Records from a dataset:
---*---

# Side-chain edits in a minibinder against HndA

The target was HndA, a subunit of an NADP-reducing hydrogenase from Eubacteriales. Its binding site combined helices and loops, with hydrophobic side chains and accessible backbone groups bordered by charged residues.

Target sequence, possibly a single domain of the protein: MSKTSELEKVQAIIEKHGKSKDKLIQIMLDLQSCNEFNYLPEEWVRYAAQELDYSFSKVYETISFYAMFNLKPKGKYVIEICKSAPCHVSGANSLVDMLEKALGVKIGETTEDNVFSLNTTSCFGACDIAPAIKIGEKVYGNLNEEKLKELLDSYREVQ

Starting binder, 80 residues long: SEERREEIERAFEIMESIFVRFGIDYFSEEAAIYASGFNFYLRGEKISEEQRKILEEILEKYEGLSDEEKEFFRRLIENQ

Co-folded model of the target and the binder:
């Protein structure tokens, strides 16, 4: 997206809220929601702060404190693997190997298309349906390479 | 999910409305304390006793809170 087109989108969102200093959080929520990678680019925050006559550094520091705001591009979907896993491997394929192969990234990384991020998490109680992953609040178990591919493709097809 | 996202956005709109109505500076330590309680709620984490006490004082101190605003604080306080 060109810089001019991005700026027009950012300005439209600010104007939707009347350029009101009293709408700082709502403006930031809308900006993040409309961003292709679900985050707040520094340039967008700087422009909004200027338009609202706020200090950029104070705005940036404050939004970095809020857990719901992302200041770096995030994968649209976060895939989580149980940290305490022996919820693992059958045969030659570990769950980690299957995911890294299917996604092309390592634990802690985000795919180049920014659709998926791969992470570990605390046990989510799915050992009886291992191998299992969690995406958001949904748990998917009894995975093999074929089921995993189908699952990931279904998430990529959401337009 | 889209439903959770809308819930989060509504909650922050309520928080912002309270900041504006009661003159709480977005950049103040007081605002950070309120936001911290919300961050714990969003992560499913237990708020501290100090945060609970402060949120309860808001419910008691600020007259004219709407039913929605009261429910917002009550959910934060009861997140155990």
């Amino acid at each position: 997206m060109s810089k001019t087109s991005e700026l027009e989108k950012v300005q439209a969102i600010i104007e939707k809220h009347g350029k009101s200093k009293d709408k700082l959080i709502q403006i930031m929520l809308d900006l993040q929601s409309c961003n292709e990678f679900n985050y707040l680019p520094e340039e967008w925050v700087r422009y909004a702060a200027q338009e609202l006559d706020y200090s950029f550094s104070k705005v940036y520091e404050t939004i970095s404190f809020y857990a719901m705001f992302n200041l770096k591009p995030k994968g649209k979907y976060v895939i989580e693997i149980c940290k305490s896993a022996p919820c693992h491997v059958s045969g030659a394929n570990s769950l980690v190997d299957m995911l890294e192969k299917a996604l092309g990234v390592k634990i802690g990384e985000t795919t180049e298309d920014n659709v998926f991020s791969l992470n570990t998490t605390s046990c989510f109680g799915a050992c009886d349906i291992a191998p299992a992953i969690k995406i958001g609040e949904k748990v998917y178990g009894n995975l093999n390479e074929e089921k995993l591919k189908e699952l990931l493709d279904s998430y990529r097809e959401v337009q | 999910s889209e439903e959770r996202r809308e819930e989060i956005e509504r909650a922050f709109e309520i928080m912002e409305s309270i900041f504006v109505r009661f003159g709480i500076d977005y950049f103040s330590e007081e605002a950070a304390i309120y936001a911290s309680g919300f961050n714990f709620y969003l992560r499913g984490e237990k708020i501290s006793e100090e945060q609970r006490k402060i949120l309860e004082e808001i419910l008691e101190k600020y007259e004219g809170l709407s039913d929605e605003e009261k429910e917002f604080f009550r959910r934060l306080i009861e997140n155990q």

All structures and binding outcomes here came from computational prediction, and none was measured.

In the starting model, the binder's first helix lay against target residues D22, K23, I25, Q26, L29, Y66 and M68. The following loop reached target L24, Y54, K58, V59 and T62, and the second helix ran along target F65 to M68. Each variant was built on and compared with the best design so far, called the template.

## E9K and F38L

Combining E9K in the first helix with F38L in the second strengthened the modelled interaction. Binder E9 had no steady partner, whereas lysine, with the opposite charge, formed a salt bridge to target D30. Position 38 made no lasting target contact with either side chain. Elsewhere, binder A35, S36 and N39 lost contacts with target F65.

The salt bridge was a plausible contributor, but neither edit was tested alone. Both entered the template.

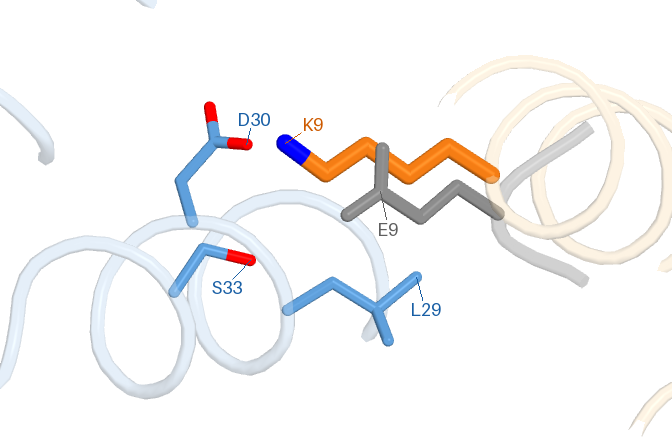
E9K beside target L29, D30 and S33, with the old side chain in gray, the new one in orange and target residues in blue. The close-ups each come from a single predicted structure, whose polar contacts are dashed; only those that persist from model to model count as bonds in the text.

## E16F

---*---

_AIM OF THE TASK_
Copy out every line of the data that includes "HndA".

_EXERCISE ANSWER_
# Side-chain edits in a minibinder against HndA
The target was HndA, a subunit of an NADP-reducing hydrogenase from Eubacteriales. Its binding site combined helices and loops, with hydrophobic side chains and accessible backbone groups bordered by charged residues.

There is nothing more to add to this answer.